• _Exercise requirements_:
The result should be the lines from the one holding "## Lysine in" to the final line of the records below, repeated exactly and with no pictures.
======== Data for processing ========
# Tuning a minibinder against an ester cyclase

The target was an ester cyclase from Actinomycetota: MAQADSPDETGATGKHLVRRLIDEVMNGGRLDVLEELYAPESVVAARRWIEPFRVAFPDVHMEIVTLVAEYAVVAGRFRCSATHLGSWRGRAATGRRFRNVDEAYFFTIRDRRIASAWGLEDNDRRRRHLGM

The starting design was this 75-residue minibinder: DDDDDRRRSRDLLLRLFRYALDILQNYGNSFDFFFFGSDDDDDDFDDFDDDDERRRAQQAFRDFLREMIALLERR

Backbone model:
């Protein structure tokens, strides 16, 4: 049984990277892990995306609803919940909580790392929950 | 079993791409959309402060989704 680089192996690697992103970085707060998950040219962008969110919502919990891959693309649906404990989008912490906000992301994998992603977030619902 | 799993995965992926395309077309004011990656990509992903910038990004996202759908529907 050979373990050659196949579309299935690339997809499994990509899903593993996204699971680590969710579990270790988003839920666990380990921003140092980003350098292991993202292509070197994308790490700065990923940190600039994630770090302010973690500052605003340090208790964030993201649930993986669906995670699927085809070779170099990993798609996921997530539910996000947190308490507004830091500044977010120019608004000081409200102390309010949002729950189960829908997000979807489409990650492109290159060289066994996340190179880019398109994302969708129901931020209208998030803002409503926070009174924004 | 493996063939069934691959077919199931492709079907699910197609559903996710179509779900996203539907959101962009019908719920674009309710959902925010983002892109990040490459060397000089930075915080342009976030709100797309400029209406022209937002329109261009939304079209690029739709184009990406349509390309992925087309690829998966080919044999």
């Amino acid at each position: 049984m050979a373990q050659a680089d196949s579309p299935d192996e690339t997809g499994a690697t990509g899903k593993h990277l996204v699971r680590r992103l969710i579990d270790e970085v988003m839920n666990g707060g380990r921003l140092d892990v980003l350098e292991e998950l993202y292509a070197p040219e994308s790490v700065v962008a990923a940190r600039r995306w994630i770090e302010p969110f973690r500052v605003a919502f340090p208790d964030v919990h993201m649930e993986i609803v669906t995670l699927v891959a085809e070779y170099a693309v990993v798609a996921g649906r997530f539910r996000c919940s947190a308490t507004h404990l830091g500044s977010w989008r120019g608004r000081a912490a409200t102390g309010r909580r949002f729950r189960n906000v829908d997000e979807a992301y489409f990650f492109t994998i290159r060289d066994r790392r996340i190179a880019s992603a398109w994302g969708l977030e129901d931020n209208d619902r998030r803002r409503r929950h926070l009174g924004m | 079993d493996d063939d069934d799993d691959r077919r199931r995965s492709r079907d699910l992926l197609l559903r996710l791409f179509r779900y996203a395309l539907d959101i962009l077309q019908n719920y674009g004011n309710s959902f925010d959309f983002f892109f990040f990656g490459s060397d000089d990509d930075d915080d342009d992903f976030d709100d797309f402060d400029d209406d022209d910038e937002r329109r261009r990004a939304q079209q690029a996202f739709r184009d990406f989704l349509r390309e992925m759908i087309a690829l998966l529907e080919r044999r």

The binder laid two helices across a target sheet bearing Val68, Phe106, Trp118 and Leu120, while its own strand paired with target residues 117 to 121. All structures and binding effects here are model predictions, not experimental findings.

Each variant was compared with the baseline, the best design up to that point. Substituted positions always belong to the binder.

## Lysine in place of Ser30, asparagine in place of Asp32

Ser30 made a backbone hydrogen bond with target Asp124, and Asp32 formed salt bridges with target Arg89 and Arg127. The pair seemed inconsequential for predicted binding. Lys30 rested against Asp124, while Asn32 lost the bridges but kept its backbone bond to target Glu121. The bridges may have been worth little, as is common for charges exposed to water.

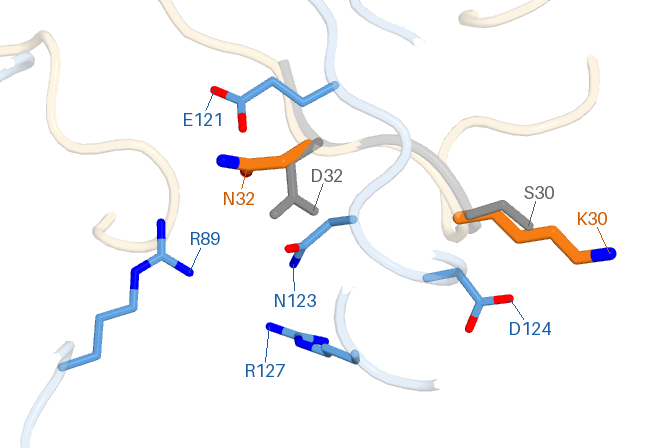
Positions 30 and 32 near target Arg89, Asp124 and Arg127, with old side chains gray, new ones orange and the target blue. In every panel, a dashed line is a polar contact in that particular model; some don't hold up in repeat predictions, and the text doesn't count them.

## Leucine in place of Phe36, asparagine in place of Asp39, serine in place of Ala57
========
• _Completed task_:
## Lysine in place of Ser30, asparagine in place of Asp32

Ser30 made a backbone hydrogen bond with target Asp124, and Asp32 formed salt bridges with target Arg89 and Arg127. The pair seemed inconsequential for predicted binding. Lys30 rested against Asp124, while Asn32 lost the bridges but kept its backbone bond to target Glu121. The bridges may have been worth little, as is common for charges exposed to water.

Positions 30 and 32 near target Arg89, Asp124 and Arg127, with old side chains gray, new ones orange and the target blue. In every panel, a dashed line is a polar contact in that particular model; some don't hold up in repeat predictions, and the text doesn't count them.

## Leucine in place of Phe36, asparagine in place of Asp39, serine in place of Ala57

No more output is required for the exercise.